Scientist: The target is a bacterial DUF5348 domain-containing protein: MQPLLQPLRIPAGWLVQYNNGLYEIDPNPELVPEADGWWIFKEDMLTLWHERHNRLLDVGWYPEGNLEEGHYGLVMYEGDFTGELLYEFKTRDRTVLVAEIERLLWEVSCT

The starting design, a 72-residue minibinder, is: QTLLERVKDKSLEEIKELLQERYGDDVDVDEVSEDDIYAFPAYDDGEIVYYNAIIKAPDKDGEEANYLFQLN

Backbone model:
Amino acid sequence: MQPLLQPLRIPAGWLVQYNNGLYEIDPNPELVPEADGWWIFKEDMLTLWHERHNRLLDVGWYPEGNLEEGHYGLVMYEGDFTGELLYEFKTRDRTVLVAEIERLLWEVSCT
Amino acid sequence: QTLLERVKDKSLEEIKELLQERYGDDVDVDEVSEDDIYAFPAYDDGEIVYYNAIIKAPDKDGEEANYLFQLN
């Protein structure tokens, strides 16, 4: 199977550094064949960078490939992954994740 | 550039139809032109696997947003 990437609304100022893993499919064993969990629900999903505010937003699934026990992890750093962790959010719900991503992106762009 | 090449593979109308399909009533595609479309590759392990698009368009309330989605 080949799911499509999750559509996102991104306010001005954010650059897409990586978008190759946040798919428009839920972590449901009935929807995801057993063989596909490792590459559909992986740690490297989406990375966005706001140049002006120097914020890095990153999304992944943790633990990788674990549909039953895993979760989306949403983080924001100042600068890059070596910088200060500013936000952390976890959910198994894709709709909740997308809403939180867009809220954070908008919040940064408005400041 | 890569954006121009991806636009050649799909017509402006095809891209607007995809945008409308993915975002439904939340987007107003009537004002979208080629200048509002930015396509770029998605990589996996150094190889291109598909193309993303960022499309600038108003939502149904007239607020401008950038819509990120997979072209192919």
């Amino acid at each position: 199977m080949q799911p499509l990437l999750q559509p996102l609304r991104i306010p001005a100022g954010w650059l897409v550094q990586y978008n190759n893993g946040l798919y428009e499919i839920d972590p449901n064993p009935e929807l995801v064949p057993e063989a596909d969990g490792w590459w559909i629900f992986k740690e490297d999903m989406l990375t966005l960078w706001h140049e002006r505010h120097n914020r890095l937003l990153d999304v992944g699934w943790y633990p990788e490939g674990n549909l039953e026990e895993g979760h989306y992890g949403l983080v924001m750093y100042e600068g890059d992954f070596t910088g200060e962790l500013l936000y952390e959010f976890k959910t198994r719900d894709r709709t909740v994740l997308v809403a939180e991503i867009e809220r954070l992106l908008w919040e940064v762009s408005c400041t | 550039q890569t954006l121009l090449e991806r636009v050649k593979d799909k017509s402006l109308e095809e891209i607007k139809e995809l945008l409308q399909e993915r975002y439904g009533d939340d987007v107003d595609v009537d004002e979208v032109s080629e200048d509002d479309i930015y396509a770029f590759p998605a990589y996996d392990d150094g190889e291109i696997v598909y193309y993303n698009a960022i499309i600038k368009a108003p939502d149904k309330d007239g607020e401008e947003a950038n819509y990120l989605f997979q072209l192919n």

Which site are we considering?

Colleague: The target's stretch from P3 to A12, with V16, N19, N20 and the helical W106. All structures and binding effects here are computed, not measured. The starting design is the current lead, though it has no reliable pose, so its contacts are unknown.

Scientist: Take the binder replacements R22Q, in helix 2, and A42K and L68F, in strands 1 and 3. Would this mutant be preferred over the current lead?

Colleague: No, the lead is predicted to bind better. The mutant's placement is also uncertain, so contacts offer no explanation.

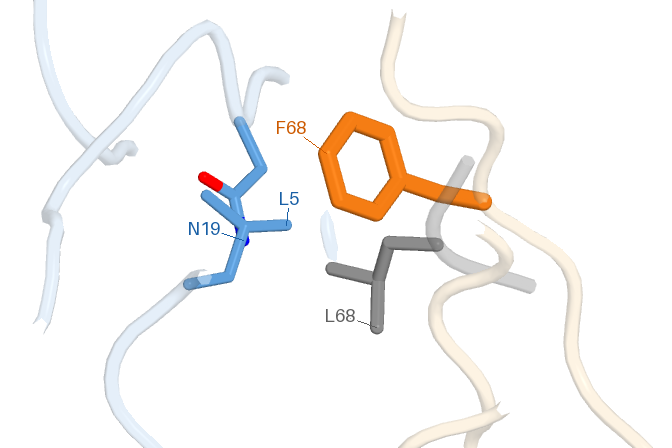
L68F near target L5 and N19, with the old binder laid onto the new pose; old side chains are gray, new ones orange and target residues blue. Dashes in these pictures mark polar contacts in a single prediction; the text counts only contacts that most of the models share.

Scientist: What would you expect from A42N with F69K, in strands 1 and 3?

◆ **Aim of the task**
A copy of each line in the data above that holds the string "starting" is needed.

◆ **Task output**
The starting design, a 72-residue minibinder, is: QTLLERVKDKSLEEIKELLQERYGDDVDVDEVSEDDIYAFPAYDDGEIVYYNAIIKAPDKDGEEANYLFQLN
Colleague: The target's stretch from P3 to A12, with V16, N19, N20 and the helical W106. All structures and binding effects here are computed, not measured. The starting design is the current lead, though it has no reliable pose, so its contacts are unknown.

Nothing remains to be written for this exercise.